For the cyanobacteria to truly be omnipresent, Keats believed, they would need to "permeate the universe." Since the universe expanded outward from the moment of the big bang at the speed of light, Keats figured that if he actually bred God, it would need to also grow in its petri dish at the speed of light.
"So -- big numbers, and we're not getting them yet," said Keats.
The prayer groups, however, had grown more than the control group. In particular, the cyanobacteria that had been listening to the Kyrie spawned a dark stain at the very edge of the petri dish that looked to Keats as if it was trying to "fly away." In his September show at Modernism, he plans to do the cyanobacteria experiment again to verify his results.

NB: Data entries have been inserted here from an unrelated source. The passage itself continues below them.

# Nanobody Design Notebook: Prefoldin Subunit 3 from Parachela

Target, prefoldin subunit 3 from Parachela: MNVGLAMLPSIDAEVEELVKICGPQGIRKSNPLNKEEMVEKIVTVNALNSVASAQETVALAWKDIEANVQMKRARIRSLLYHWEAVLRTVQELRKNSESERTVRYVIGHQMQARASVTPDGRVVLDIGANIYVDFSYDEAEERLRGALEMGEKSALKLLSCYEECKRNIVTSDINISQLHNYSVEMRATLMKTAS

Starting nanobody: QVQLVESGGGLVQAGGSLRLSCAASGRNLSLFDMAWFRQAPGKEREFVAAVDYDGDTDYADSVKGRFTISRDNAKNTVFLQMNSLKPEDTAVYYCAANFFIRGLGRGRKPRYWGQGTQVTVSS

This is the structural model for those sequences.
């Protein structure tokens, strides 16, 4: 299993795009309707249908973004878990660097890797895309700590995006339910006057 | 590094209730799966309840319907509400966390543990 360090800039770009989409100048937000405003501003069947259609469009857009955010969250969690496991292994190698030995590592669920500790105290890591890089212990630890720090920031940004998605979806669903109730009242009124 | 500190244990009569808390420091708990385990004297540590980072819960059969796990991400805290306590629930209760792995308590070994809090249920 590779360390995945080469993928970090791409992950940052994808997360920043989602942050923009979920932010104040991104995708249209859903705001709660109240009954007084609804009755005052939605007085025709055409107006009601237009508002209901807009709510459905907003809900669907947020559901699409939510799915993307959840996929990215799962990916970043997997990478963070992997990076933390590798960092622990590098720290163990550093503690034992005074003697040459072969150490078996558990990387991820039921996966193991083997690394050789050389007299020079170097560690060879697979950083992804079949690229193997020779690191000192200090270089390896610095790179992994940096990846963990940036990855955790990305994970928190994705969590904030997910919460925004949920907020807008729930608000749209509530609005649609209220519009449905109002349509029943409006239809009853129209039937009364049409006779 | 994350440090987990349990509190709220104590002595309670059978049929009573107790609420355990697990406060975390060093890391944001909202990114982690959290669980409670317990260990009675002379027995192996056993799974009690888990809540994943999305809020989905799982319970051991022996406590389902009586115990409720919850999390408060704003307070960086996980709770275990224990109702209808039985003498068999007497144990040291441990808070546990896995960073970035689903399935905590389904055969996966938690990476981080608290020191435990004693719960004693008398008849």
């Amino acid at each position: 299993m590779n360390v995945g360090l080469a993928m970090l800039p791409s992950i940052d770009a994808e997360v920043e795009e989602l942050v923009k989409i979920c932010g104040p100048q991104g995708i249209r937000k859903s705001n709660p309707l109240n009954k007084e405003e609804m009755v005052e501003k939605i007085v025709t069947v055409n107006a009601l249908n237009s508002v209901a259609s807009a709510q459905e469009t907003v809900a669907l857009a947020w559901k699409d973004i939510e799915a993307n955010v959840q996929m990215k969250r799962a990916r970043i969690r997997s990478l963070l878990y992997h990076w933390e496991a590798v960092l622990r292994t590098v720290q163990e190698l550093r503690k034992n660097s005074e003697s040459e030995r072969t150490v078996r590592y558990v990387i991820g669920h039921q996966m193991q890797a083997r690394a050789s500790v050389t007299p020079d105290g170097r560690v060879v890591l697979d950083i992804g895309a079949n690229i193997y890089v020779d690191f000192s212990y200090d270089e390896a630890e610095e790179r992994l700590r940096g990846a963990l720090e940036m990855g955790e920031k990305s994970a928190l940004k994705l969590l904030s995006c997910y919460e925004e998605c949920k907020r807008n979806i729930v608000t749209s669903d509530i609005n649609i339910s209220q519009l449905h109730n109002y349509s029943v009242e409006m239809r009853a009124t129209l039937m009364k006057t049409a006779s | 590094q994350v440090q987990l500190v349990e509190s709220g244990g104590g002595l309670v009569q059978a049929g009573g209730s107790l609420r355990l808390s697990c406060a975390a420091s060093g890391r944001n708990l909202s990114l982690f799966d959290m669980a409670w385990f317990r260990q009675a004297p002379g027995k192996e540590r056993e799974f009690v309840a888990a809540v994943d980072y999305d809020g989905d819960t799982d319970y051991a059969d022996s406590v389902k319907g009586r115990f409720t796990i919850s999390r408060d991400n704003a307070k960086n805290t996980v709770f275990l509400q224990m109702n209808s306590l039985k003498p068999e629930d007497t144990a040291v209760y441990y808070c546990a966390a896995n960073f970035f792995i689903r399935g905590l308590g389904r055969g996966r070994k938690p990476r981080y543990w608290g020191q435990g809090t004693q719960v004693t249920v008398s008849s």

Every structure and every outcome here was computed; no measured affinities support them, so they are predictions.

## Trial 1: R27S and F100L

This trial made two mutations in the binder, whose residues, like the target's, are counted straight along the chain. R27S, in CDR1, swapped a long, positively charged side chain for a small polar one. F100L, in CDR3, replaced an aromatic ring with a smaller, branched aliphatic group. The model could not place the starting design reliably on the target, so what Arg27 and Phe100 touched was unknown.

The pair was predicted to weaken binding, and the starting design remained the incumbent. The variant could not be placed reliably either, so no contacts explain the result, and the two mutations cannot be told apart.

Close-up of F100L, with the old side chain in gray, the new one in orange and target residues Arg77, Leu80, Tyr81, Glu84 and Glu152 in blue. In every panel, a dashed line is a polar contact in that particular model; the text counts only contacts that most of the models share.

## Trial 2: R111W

Now, Keats was on to the fruit flies. On an afternoon in July, the bottoms of the bottles of fruit flies were swarming with white larvae. It seemed a pretty gross result to be encouraging in your living room, especially if you were someone like Keats, who was wearing a preppy white oxford shirt tucked into white chinos and who was listening to a Mozart piano concerto.
"I can't bear insects or anything creepy-crawly or bacteria or mold," admitted Keats. "But when you're making art, you just kind of learn to live with it."